Submitted by AWL on 5 May, 2020 - 7:34 Author: Luke Hardy
Nurse clapping

The “heroes” narrative about NHS and other essential workers is dangerous. As a nurse on the Panorama programme on PPE said, it has an implication that unnecessary deaths are workers willingly sacrificing themselves. It absolves the government of responsibility.

It also carries an implication that those workers rebelling against these conditions lack the courage of their colleagues who accept risks due to lack of PPE.

We have been here before with the government seizing on a semi-spontaneous “heroes” narrative to deflect and silence criticism. It’s what happened in the Iraq war.

All polls suggest the majority of people opposed that war. But at the same time a lot of people wanted to “support the troops”.

That in itself was obviously a nationalistic stance. The government seized on this to push the “heroes” discourse as much as possible. The Royal Family were drafted in to shape the official “heroes” narrative. The government’s responsibility to treat and financially support seriously wounded soldiers was seen to be a matter of charity. What else is “Help For Heroes”?

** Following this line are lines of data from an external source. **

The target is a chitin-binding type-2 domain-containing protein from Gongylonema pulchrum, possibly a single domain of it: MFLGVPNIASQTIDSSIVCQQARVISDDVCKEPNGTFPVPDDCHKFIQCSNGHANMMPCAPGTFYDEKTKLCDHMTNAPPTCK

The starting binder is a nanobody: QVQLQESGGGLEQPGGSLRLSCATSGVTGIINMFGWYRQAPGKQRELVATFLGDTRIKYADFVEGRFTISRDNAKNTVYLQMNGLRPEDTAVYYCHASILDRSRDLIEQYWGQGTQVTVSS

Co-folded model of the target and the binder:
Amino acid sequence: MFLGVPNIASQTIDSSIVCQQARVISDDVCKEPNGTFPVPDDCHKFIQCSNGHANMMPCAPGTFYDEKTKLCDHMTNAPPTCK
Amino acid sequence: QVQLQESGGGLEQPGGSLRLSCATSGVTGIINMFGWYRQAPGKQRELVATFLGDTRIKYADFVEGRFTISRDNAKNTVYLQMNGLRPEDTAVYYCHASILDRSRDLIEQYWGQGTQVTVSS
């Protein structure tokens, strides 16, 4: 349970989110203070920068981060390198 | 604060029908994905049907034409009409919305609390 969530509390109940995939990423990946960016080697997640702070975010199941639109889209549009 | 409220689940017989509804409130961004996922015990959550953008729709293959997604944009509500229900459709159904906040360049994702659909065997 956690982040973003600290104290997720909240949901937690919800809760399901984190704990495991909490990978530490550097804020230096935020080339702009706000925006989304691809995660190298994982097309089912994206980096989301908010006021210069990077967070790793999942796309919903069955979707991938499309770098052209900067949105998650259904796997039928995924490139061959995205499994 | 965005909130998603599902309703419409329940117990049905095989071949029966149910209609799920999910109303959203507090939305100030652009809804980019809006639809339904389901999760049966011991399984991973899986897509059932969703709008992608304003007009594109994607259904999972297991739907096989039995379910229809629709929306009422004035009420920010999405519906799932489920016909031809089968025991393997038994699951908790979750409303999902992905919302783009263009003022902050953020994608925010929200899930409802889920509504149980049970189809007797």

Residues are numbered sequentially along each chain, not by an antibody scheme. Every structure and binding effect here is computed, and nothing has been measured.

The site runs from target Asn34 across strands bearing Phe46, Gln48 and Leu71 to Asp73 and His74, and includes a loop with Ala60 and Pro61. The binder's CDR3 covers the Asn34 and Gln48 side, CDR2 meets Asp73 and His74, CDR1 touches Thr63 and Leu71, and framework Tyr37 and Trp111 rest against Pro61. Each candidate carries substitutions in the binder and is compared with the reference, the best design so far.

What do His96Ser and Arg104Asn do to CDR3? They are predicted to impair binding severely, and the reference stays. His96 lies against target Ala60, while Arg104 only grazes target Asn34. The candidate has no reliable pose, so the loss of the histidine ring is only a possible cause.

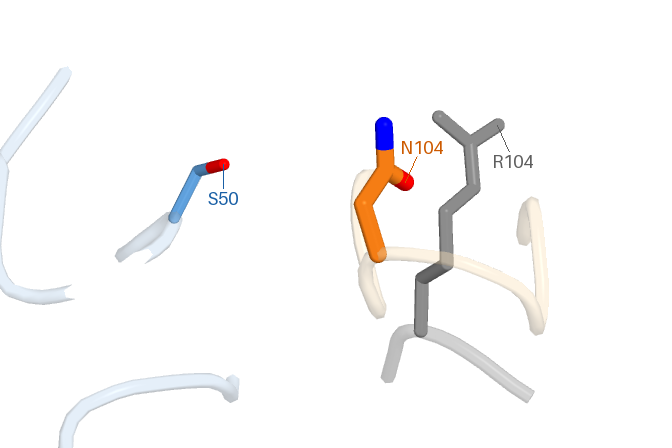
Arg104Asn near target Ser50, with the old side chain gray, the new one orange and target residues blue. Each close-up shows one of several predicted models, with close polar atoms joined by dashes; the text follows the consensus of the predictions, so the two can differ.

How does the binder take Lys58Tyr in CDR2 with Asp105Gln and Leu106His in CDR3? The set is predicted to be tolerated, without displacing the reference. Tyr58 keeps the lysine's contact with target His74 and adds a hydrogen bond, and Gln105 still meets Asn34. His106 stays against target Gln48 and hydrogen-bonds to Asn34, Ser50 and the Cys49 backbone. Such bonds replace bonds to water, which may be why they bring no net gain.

The Mail, Sun, Star and other media pushed that narrative, and they spent much of their time denouncing opponents of the war who failed to confirm to this “support our heroes” discourse. Under that pressure the Labour soft left and Lib Dems who had opposed the war before it started spiked or downgraded their criticism because they didn’t want to seem unsupportive of “our boys”.

Corporations got in on the act to show their patriotism by supporting Help For Heroes and poppies, and because they feared being shamed in the press.

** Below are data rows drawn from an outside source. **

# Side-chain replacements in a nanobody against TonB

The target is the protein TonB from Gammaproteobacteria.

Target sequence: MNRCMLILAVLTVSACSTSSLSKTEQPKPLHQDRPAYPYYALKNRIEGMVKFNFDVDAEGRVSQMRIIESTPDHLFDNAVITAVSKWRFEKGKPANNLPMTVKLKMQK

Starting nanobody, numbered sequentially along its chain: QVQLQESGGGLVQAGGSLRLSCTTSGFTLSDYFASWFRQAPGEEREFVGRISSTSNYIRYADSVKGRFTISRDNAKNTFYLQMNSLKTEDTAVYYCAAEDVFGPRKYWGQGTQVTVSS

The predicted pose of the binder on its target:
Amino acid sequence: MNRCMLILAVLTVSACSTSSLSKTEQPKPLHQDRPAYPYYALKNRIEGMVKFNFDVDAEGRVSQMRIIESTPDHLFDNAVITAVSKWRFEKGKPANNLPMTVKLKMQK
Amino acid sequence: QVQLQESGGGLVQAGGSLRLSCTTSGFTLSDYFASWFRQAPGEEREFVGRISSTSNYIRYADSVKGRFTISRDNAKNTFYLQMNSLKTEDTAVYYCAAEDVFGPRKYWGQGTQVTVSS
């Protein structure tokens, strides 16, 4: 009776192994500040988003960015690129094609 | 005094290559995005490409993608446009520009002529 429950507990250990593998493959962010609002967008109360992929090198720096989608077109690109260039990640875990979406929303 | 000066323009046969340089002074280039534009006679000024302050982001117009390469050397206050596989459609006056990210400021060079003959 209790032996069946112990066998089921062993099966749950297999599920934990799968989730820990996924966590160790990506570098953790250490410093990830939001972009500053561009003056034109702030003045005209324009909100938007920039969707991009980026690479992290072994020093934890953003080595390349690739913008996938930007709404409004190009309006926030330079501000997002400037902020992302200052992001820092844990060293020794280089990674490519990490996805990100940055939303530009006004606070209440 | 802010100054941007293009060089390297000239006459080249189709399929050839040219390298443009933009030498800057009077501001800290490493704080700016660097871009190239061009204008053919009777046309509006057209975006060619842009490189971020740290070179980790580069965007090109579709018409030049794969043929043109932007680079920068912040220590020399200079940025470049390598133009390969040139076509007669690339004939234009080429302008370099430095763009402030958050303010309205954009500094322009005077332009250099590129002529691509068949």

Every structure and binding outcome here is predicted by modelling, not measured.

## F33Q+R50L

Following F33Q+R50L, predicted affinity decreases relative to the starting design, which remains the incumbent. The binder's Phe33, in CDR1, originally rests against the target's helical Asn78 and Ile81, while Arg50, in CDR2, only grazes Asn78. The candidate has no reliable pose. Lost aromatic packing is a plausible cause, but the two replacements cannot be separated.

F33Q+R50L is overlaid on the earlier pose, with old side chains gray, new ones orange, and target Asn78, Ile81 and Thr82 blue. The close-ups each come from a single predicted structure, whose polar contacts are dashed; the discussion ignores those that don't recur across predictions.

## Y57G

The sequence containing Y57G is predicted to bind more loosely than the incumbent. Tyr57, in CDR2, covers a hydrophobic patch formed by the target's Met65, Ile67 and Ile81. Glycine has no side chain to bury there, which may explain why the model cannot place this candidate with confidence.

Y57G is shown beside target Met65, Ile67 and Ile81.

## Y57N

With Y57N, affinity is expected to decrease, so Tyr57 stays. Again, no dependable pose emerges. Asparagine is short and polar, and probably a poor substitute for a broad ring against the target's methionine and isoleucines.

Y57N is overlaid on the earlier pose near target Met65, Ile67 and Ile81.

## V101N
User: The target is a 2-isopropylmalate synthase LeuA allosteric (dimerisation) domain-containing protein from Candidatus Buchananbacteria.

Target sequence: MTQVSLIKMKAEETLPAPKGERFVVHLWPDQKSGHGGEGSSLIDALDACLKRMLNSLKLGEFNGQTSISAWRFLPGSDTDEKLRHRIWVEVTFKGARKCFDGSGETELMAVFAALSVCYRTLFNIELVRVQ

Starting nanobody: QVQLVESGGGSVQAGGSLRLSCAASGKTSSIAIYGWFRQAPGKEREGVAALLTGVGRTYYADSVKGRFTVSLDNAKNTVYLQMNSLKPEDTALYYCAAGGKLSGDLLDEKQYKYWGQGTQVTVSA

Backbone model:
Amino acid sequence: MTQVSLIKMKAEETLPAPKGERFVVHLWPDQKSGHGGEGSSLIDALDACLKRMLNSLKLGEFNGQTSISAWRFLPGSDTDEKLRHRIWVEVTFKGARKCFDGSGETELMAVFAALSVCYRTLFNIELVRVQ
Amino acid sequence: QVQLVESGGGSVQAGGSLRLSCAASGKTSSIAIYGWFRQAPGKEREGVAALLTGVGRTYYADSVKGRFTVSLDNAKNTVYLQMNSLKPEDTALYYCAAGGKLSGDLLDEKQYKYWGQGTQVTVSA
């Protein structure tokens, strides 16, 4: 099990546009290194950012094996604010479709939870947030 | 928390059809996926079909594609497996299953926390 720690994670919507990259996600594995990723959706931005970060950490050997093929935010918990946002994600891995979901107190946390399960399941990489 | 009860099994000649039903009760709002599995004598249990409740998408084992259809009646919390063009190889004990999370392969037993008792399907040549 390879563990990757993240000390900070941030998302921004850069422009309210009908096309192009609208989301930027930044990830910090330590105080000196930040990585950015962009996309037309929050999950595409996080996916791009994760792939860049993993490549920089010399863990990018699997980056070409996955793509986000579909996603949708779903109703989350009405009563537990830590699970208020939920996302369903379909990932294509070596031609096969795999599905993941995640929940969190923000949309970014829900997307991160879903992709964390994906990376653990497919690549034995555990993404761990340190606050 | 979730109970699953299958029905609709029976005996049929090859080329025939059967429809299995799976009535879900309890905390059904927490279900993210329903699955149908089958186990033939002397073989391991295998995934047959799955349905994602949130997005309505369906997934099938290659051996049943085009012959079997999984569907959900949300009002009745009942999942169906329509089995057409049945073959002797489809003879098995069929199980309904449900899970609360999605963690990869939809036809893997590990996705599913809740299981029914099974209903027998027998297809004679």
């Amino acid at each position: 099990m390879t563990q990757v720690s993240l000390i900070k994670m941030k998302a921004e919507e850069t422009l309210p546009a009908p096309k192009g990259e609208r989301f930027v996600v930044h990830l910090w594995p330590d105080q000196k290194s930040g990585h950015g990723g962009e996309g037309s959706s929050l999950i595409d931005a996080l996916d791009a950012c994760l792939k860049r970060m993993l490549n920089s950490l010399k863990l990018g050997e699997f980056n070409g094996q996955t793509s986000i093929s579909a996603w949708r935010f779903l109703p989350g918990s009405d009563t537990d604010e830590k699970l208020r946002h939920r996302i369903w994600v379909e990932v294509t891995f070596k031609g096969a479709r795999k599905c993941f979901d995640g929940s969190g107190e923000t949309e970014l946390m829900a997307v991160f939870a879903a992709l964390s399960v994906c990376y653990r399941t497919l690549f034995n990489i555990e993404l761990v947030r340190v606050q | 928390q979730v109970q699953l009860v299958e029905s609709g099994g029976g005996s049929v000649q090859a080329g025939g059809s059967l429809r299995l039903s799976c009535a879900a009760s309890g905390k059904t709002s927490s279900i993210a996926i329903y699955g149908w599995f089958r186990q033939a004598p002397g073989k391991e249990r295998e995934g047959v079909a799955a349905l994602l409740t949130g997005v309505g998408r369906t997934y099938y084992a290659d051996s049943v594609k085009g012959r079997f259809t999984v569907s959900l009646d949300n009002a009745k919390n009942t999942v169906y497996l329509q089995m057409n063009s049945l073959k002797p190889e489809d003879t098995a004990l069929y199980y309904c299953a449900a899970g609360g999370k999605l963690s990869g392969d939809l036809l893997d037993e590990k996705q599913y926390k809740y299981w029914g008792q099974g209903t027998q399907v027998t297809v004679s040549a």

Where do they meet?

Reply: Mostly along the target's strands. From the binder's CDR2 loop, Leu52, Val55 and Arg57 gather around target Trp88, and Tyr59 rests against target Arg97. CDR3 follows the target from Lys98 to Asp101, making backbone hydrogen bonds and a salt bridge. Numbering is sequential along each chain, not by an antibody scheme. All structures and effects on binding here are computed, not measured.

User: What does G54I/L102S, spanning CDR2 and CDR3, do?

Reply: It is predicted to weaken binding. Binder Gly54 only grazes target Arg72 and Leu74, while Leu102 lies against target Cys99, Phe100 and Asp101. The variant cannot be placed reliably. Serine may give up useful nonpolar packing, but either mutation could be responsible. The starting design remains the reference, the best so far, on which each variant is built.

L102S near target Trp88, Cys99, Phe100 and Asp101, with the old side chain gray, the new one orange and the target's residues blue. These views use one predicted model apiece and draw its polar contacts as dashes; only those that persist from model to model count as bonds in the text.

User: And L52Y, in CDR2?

When serving or ex-military personnel and the families of the dead were critical of the war, their voices were largely silenced in favour of the uncomplicated patriotic narrative.

There is obviously no analogue between those who join the military, and in the final analysis, with caveats about “economic conscription”, are voluntarily signing up to be paid killers of the state, and health and care workers who sign up to save and improve life.

People’s support for NHS workers is overwhelmingly an act of solidarity, with left-wing implications, and has no equivalence with national-chauvinist “support our troops” sentiment.

However, in the government’s shaping, repackaging and promotion of a “heroes” narrative for its own ends, there is a similarity with the Iraq war period.

The Government has been slow and negligent, and so a lack of PPE and testing has helped contribute to deaths.

Yet no one could accuse the government of tardiness in seizing on the Thursday clapping. The Queen was brought in to reconfigure the support for the NHS as a patriotic effort, in the language of wartime propaganda, and to erase the aspect of working-class solidarity.

The right-wing press, after being blasé about the virus and anti-lockdown, are now pushing the “heroes” narrative in the most crude censorious and nationalistic way and demanding performative conformity.

Corporations too are publicly advertising their support for “heroes”. That can help deflect criticism of their treatment of their own workers in this crisis.

All the while the actual voices of NHS and care workers and their unions demanding PPE and better pay, terms and conditions are ignored and opposed. Anyone amplifying those voices is said to be “playing politics”, and spoiling the mood of national unity.

Some on the left are responding to this with a blanket hostility to the Thursday clapping. That hostility seems individualistic and at worse akin to “Wake Up Sheeple” type elitism.

The positive approach is to try politicise and contest those moments with slogans, posters, etc.

Health, care and other workers shouldn’t have to be “heroes”. They should just be able to do difficult, stressful work with the safety equipment and other support they need.